Exercise directions:
Return the lines below that contain "from".

-*-*-

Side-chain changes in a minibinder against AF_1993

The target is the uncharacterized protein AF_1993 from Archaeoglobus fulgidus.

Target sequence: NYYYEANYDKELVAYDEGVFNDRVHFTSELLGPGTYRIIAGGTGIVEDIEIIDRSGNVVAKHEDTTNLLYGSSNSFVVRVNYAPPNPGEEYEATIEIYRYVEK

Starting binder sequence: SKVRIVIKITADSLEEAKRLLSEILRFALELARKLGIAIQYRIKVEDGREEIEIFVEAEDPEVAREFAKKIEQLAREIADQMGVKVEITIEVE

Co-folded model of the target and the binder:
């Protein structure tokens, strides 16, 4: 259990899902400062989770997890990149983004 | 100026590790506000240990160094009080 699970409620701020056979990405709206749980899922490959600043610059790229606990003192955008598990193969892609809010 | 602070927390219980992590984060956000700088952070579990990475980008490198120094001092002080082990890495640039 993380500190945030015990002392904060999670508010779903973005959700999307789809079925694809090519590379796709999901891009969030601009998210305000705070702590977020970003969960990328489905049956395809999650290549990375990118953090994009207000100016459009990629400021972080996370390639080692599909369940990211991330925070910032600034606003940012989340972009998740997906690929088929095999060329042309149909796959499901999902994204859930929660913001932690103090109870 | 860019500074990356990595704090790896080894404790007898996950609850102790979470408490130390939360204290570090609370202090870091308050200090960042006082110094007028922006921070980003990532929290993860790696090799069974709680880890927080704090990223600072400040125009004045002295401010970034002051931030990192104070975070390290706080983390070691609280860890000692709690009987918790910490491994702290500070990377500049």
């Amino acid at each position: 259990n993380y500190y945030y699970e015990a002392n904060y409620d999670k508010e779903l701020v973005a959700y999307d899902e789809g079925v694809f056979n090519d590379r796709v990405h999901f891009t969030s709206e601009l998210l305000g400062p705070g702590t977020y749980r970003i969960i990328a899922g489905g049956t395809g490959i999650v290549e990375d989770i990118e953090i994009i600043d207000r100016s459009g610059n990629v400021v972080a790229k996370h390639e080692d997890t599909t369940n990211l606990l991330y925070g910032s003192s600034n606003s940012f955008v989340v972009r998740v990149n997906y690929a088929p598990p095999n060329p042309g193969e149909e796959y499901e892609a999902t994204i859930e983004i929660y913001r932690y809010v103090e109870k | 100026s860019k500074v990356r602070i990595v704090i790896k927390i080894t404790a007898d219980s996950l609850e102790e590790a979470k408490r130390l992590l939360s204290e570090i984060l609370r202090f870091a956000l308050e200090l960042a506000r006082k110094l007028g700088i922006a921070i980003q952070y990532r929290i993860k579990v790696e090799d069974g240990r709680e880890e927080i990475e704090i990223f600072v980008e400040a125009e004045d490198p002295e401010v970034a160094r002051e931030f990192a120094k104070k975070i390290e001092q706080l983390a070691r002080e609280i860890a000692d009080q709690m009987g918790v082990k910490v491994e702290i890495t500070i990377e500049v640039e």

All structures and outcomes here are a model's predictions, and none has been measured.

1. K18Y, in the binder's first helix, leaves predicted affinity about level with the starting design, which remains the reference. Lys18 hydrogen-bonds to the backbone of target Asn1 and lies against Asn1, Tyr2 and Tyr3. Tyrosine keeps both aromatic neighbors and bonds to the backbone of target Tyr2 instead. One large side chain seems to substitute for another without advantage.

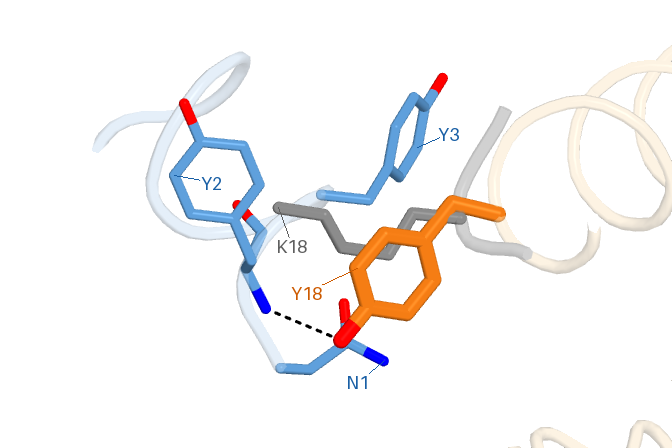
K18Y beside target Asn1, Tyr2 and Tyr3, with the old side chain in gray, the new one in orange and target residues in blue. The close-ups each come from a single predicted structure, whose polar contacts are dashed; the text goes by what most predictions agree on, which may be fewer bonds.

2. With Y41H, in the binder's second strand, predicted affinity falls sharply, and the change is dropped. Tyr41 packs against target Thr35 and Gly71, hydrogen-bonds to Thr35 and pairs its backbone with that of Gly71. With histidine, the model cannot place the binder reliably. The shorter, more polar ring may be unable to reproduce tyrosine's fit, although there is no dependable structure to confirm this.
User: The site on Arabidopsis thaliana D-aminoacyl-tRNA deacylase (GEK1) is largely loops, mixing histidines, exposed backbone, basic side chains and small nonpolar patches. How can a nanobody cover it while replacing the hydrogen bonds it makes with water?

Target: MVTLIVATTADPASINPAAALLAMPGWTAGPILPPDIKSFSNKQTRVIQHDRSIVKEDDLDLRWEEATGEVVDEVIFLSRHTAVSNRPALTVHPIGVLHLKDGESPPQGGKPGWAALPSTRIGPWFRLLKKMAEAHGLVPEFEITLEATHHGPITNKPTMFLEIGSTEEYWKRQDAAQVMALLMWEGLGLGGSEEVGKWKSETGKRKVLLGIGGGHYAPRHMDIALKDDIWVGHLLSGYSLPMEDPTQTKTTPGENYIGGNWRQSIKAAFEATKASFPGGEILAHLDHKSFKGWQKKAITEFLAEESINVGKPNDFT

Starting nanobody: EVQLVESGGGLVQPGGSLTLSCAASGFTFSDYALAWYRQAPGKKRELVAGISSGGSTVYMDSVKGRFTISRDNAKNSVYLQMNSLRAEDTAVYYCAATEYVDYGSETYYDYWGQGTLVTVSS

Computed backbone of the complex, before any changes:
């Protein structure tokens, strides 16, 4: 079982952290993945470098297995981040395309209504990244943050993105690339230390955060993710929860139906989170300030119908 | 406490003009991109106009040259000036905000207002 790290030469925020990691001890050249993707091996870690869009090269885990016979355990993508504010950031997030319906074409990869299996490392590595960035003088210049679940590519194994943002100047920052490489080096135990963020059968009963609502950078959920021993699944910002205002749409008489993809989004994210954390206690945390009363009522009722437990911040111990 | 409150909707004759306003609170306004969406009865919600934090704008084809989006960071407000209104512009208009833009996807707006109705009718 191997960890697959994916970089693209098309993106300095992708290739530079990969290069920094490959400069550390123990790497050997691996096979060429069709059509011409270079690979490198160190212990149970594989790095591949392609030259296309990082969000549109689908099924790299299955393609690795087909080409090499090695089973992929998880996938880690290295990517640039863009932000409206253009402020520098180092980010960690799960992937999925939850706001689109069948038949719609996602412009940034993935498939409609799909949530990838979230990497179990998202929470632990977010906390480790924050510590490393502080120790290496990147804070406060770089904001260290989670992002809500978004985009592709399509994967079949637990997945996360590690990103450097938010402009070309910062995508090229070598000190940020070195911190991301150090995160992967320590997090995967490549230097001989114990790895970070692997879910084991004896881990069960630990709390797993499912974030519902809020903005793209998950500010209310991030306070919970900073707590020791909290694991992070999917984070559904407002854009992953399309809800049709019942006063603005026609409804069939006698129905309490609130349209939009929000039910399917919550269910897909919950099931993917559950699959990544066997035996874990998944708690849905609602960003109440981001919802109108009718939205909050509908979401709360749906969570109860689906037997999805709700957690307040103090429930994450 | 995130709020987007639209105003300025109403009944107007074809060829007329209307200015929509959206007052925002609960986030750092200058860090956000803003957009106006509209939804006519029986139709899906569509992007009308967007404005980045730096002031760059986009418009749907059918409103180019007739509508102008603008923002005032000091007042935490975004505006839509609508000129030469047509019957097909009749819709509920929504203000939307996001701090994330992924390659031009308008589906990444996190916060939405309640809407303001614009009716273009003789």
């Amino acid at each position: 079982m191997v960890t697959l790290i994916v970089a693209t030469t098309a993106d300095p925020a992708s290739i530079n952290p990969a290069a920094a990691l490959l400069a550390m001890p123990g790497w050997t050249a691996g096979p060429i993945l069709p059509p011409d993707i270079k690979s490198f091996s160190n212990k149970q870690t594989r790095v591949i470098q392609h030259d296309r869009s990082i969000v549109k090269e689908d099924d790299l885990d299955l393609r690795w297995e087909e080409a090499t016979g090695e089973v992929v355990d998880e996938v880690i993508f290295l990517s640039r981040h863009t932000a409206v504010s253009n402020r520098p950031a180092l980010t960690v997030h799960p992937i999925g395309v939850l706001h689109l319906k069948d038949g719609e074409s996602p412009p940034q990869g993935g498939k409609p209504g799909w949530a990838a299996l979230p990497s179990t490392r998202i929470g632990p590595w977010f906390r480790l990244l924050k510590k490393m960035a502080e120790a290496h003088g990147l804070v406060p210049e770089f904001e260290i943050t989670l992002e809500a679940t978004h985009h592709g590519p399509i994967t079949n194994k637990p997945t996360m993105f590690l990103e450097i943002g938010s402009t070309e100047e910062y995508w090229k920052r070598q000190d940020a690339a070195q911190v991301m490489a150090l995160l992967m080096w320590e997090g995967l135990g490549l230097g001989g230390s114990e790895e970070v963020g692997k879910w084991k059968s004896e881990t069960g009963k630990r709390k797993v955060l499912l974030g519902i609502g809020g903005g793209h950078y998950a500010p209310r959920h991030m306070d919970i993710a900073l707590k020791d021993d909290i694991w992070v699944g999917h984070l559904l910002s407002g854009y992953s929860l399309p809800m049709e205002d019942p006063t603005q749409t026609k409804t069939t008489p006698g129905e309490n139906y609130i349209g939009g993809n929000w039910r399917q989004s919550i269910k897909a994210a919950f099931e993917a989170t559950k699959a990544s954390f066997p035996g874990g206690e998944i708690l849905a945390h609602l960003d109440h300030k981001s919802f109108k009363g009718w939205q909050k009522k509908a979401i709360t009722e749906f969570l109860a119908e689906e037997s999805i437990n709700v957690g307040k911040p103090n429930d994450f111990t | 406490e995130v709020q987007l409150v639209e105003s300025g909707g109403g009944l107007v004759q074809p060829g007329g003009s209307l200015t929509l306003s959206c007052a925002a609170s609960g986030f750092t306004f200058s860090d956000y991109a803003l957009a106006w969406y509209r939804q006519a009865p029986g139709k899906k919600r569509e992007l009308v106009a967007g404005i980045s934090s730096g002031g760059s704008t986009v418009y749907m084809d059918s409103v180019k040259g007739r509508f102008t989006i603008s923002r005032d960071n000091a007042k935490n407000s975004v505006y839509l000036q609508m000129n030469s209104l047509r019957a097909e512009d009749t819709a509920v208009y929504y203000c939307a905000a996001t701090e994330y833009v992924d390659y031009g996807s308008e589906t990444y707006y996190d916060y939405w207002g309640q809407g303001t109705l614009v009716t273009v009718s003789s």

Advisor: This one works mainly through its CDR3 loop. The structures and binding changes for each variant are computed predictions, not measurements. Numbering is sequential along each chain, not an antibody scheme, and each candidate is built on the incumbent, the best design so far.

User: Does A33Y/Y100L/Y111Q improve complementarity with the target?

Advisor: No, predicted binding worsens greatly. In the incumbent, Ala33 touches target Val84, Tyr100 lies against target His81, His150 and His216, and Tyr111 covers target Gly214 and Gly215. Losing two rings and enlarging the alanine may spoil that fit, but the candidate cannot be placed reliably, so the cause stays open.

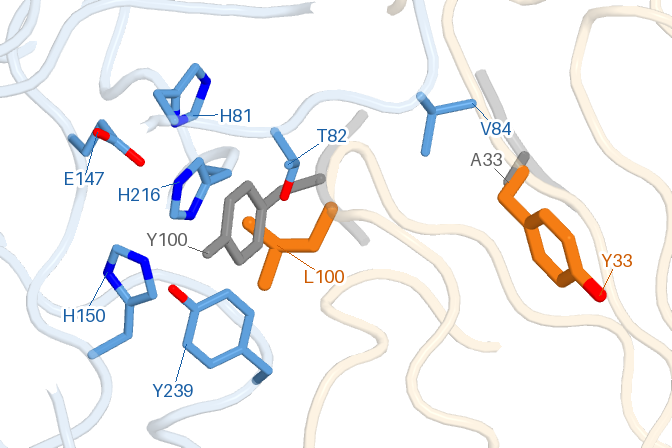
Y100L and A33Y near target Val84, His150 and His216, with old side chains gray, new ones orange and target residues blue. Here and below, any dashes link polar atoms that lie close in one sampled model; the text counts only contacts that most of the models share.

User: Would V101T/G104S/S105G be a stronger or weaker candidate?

-*-*-

Exercise result:
The target is the uncharacterized protein AF_1993 from Archaeoglobus fulgidus.
K18Y beside target Asn1, Tyr2 and Tyr3, with the old side chain in gray, the new one in orange and target residues in blue. The close-ups each come from a single predicted structure, whose polar contacts are dashed; the text goes by what most predictions agree on, which may be fewer bonds.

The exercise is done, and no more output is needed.